The Tianjin police were informed that two rural cooperatives in Tianjin received twenty commercial acceptance bills supposedly worth a total of 200 million yuan, issued by a Baiyun sub-branch of China Minsheng Banking Corp., Ltd.’s Guangzhou branch. Originally the notes were issued to Junpeng, which in turn used the notes to pay a company in Tianjin with which it did business. When the Tianjin company took these notes to the two Tianjin cooperatives, it was discovered that the bills were actually worthless because Junpeng’s account with the Baiyun sub-branch of Minsheng Bank was empty. Moreover, Minsheng Bank denied ever having issued the bills.
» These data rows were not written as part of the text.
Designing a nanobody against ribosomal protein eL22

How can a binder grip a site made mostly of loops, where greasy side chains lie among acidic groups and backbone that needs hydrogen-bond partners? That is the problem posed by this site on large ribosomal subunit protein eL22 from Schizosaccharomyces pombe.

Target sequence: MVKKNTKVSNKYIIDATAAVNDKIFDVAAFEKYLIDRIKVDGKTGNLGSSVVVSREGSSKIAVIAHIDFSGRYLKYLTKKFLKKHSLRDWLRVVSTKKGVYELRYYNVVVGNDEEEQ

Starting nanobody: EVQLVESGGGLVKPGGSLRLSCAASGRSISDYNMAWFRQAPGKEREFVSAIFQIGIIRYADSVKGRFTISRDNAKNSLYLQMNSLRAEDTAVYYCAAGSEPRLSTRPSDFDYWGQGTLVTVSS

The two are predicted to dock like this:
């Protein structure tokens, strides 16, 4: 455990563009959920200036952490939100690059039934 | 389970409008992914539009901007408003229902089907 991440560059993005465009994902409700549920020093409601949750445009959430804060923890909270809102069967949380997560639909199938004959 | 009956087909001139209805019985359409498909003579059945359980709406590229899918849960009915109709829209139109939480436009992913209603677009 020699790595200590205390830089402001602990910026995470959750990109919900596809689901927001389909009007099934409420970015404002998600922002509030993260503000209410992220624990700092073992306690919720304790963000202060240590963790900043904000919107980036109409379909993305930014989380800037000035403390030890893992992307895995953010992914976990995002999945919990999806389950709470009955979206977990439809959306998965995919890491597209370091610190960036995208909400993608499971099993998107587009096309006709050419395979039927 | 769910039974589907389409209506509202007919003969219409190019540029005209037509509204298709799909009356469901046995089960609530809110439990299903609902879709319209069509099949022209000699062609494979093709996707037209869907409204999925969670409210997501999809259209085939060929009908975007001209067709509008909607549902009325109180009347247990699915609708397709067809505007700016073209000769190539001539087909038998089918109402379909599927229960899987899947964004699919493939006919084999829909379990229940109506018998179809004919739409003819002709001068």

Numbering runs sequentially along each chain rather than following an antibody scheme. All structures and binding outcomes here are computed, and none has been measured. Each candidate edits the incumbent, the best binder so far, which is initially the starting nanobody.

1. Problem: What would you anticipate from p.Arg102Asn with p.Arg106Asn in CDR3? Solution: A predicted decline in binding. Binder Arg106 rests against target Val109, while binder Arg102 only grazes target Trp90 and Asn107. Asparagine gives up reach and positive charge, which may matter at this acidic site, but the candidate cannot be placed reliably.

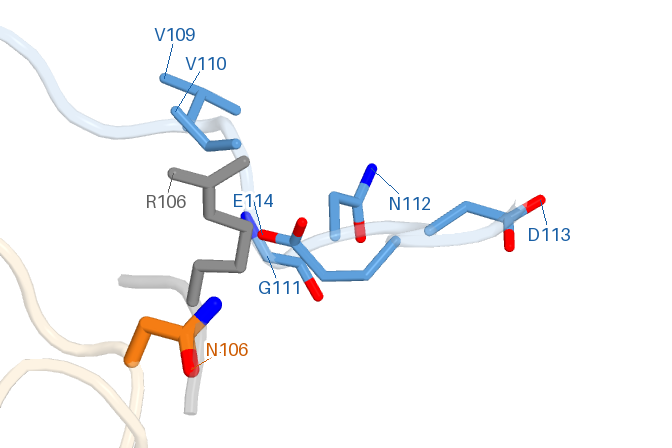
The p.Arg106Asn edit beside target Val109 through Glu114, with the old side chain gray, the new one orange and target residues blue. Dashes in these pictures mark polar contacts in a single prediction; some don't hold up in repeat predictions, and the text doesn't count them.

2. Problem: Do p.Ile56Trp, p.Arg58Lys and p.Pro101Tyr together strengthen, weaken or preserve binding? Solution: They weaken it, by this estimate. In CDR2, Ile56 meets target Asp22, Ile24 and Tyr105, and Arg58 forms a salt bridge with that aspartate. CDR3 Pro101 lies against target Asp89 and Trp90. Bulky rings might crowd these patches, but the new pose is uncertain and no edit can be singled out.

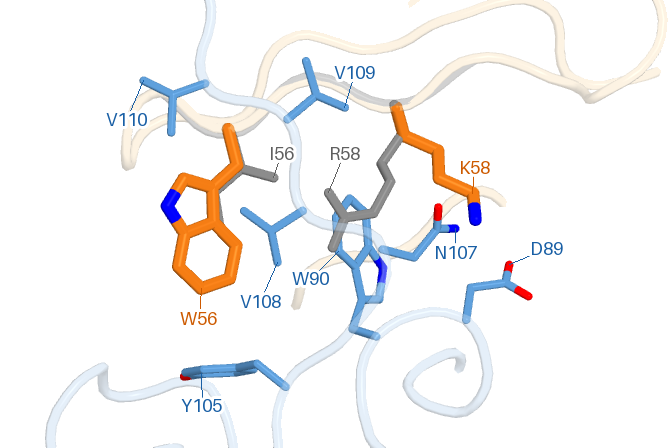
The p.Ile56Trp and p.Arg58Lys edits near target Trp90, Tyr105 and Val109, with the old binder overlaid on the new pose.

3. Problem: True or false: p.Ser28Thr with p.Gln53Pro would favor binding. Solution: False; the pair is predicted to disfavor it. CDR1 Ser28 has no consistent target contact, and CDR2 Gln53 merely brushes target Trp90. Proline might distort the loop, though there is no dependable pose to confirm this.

The Minsheng stamps on the bills, the bank claimed, had been forged.
Upon inspection, it was revealed that Lin Min, president of the Baiyun sub-branch, forged 40 10-million-yuan-denomination (US 1.21 million) bills with phony stamps for Fan Junye. Fan later cashed twenty of the bills in his transaction with the Tianjin company and received 200 million yuan. He then used 100 million yuan (US 12.1 million) for the purchase of Zhongcheng Plaza and the other 100 million (US 12.1 million) to pay his own personal debts.
Around the same time that the Tianjin police were alerted to the fraud, Guangzhou police began a separate investigation of Fan Junye. Their inquiry revealed that Fan had defrauded three Guangdong companies out of 250 million yuan through false crude-oil sales contracts, using loan collateral from Shenzhen Development Bank.